5. Дифференциальная диагностика: когда гастрит — не гастрит

До 30% пациентов с симптомами «гастрита» на самом деле страдают гастроэзофагеальной рефлюксной болезнью (ГЭРБ), билиарным рефлюксом или панкреатитом. Ключевой дифференциальный маркер: при ГЭРБ боль возникает после еды или в положении лёжа, а при гастрите — чаще натощак или через 1,5–2 часа после приёма пищи. Для объективизации используется pH-метрия или импедансометрия пищевода.

Особое внимание — синдрому перекрёста (overlap syndrome): сочетание функциональной диспепсии и синдрома раздражённого кишечника. У таких пациентов эрадикация H. pylori не улучшает качество жизни, и терапия должна включать висцеральные анальгетики и нейромодуляторы (например, мебеверин, тримебутин, при тревоге — сульпирид в малых дозах).

Ещё один распространённый капкан — приём ингибиторов протонной помпы (ИПП) на постоянной основе «для профилактики». Хронический приём ИПП (более 12 месяцев) ассоциирован с риском остеопороза, гипомагниемии и Clostridium difficile-ассоциированного колита. Отмена ИПП должна быть дробной: сначала снижение дозы в 2 раза на 2 недели, затем приём через день в течение месяца, омепразол 10 мг — последний шаг.
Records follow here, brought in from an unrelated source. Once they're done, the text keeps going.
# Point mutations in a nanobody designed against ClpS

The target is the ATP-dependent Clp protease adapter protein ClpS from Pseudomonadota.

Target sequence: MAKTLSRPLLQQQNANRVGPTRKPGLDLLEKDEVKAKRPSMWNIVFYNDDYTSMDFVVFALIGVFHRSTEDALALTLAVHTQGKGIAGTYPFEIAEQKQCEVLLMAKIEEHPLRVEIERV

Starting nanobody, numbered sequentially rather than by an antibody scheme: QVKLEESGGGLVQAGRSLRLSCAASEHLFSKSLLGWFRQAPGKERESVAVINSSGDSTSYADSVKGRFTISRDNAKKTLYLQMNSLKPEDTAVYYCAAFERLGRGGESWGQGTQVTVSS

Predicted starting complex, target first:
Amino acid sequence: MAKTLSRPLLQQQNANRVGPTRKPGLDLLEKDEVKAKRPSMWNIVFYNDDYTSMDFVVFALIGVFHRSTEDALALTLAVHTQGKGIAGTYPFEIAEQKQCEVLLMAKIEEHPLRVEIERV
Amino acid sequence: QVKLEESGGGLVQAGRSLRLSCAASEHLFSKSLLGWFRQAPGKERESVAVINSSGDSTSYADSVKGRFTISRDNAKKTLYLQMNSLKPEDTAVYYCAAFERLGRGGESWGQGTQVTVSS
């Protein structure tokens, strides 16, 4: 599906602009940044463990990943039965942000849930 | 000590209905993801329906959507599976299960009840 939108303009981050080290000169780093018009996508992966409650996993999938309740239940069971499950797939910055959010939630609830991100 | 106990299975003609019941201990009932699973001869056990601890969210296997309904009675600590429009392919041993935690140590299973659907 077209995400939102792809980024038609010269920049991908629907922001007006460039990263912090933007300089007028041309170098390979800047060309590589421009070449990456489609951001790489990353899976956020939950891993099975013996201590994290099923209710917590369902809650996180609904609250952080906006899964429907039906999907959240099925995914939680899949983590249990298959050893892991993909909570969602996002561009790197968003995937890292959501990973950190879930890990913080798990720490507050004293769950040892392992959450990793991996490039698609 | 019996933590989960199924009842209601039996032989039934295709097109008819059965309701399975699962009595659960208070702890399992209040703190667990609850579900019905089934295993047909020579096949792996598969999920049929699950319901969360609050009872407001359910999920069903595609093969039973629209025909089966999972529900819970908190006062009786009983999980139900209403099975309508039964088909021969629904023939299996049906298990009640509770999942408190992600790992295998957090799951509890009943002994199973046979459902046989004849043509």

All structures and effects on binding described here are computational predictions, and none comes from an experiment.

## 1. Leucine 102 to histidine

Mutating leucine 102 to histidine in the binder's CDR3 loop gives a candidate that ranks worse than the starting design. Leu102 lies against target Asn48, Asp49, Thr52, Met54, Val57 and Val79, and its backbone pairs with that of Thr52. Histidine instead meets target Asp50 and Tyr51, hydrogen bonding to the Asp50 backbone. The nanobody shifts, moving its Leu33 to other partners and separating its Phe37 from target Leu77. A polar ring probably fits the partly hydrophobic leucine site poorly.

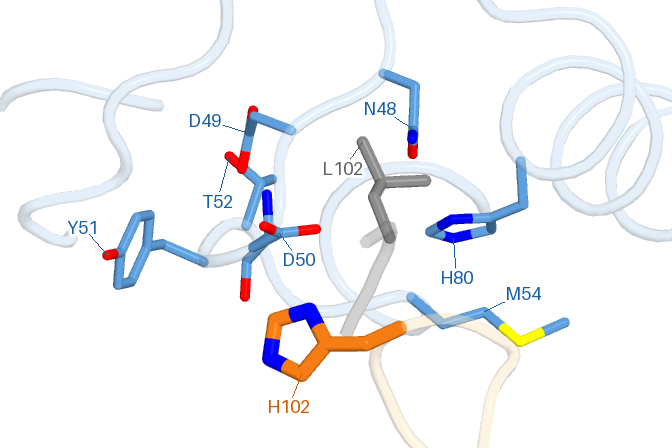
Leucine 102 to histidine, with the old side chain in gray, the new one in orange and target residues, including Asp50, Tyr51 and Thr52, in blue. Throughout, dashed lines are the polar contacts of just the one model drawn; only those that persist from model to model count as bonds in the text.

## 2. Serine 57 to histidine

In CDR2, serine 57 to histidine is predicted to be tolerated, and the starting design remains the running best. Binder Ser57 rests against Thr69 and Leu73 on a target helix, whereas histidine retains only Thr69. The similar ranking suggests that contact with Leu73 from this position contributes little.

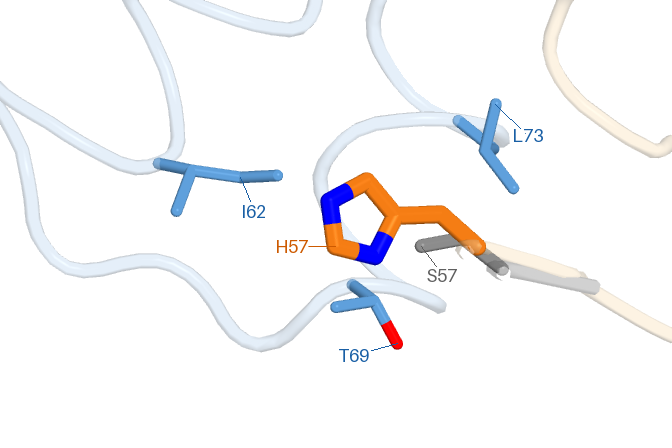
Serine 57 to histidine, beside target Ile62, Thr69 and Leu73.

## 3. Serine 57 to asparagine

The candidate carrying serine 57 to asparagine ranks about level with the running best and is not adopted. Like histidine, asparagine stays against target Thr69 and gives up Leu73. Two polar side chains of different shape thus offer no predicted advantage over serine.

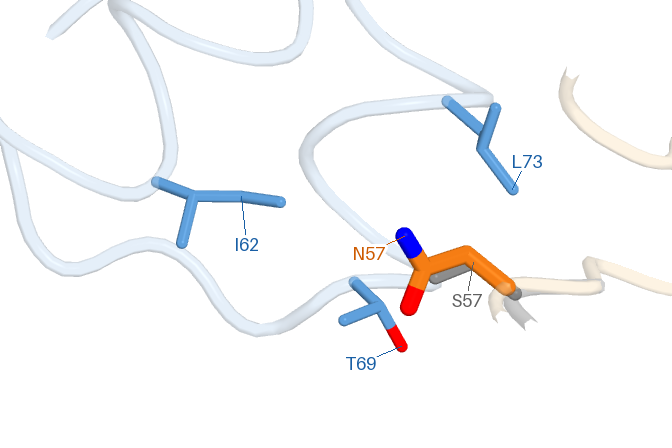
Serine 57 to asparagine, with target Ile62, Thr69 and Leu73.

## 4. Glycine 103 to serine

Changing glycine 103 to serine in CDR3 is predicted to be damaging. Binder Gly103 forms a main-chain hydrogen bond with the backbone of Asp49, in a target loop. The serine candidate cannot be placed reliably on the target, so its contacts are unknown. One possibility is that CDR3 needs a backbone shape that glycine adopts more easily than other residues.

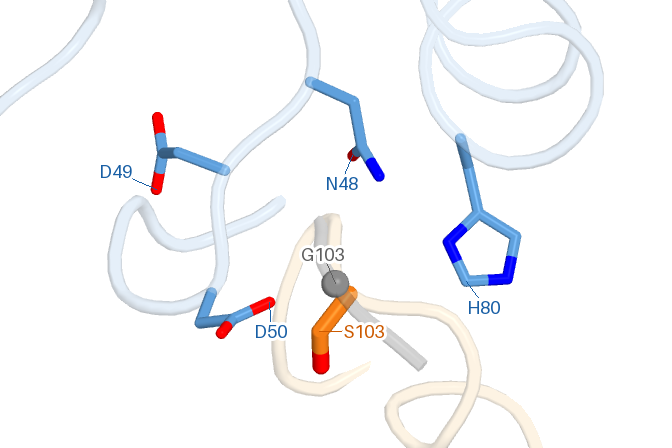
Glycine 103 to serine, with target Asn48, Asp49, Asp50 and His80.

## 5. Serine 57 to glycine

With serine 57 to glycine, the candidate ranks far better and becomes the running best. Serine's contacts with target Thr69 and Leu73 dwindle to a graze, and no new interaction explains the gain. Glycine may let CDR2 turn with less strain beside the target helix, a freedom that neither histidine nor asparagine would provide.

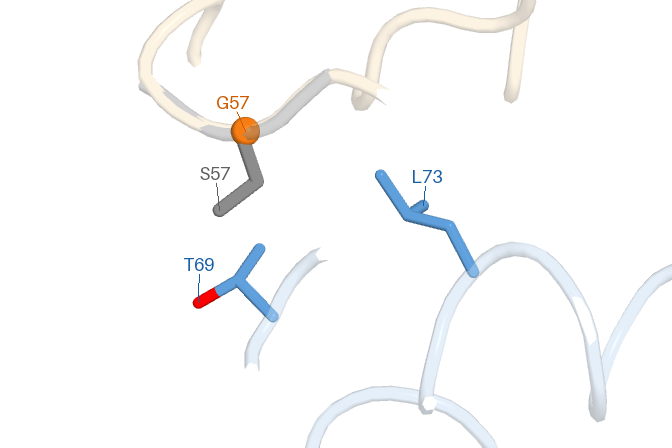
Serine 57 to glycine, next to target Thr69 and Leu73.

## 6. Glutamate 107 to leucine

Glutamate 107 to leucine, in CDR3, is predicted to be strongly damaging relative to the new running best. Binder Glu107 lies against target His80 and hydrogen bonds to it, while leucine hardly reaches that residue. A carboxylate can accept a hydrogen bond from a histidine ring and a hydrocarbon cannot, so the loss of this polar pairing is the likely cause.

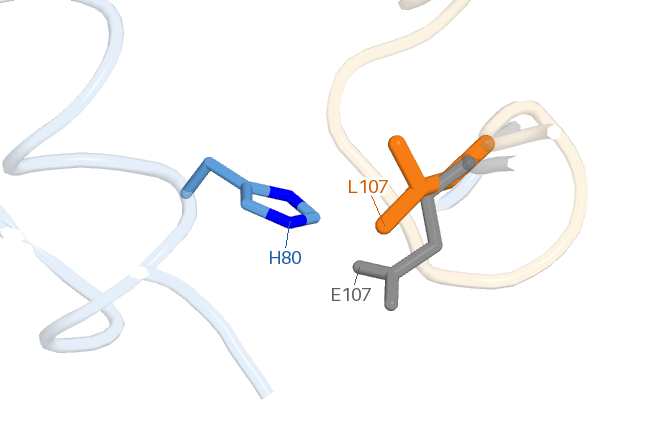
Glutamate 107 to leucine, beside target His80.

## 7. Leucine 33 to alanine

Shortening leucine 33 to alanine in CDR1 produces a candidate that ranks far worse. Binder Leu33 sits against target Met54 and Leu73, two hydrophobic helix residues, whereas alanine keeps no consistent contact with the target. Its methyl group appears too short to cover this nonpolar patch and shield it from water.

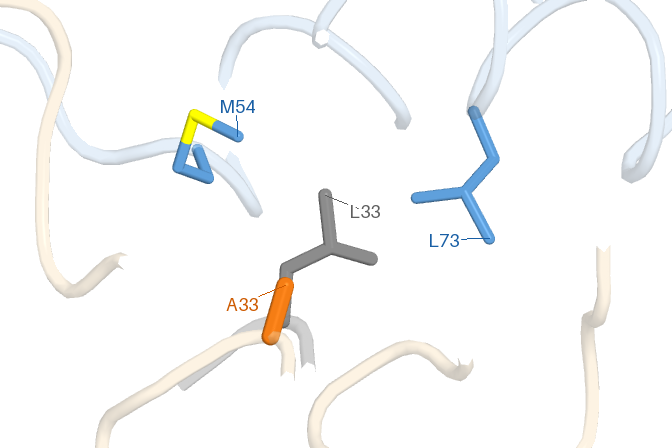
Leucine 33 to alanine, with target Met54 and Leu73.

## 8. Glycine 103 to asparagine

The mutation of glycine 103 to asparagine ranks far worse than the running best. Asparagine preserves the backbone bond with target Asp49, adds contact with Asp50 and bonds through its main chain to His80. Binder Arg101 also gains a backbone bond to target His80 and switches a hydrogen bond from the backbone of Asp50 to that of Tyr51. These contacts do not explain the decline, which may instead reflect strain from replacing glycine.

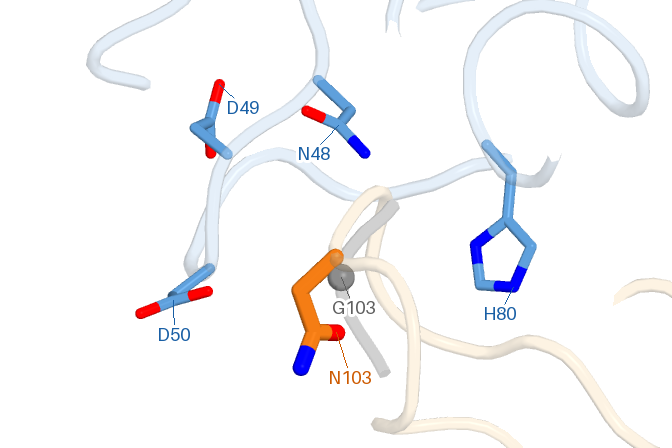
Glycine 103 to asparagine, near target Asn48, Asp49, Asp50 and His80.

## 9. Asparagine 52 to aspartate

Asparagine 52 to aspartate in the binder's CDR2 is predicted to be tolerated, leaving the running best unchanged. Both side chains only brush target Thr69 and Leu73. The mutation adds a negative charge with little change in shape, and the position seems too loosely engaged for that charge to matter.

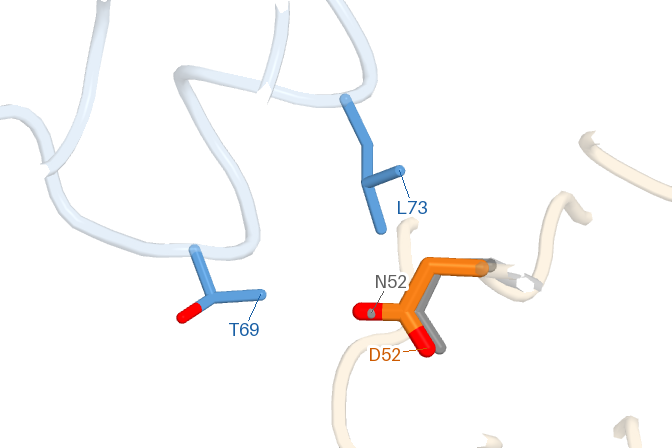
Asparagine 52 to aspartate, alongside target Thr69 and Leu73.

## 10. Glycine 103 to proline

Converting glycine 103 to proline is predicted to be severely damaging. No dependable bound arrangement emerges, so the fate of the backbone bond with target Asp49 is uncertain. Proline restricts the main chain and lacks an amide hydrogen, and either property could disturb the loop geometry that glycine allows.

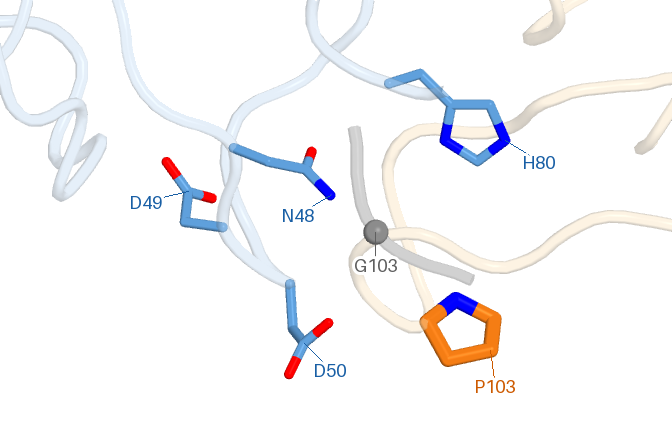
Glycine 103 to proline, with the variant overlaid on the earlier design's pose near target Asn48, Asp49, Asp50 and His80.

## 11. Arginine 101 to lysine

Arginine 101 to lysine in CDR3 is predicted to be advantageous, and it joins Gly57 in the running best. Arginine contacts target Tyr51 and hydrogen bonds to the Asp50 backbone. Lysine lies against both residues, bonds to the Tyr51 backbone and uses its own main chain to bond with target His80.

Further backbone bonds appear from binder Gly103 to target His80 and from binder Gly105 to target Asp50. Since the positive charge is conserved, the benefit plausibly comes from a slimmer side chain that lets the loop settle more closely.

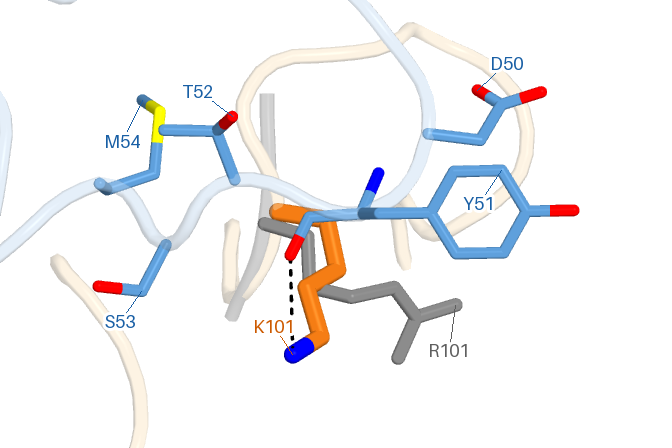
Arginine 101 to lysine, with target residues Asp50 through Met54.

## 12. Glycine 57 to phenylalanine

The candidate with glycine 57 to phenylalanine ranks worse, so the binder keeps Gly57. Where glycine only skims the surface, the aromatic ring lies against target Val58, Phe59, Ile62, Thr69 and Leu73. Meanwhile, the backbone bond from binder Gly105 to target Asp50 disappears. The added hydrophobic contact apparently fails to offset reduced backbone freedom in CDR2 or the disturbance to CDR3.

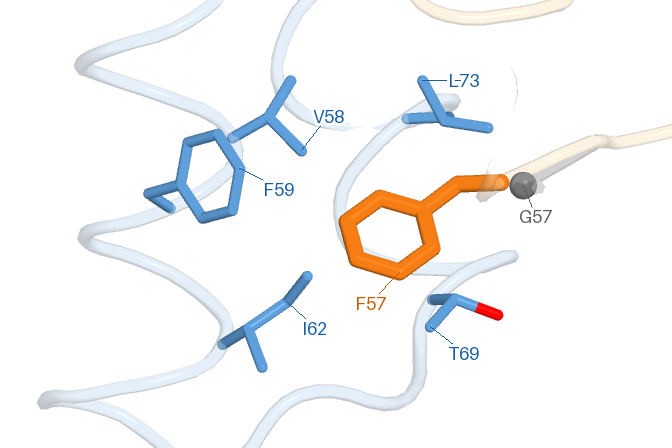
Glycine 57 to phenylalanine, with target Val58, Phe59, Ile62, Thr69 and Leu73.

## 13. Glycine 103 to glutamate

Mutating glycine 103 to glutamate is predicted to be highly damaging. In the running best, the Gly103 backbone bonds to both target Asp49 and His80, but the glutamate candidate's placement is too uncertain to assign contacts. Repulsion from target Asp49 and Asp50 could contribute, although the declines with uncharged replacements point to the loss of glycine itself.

6. Перспективные стратегии: от эндоскопии к молекулярной диагностике

Новые подходы к ведению гастрита включают серологическое профилирование (пепсиноген I, пепсиноген II, гастрин-17) для неинвазивного скрининга атрофии. Соотношение PGI/PGII <3 является маркером выраженной атрофии тела желудка с чувствительностью до 87%. Этот метод рекомендован для отбора пациентов на эндоскопию.

В перспективе — генетическое тестирование полиморфизмов IL-1β, TNF-α, TLR4, которые предрасполагают к тяжёлому течению гастрита и ранней кишечной метаплазии. Однако пока применение таких тестов ограничено исследовательскими протоколами.

Разрабатываемая вакцина против H. pylori (субъединичные антигены VacA, CagA, UreB) находится на стадии IIb/III клинических испытаний. Ожидаемая эффективность — 40–60% по предотвращению колонизации у детей. Терапевтическая вакцинация для взрослых с хроническим гастритом пока не показала статистически значимого результата.

Таким образом, современное ведение гастрита требует дифференцированного подхода: точная верификация типа воспаления, эрадикация только при обоснованных показаниях, отказ от рутинного назначения диет и длительной антисекреторной терапии. Мониторинг атрофии — единственная доказанная стратегия снижения смертности от рака желудка.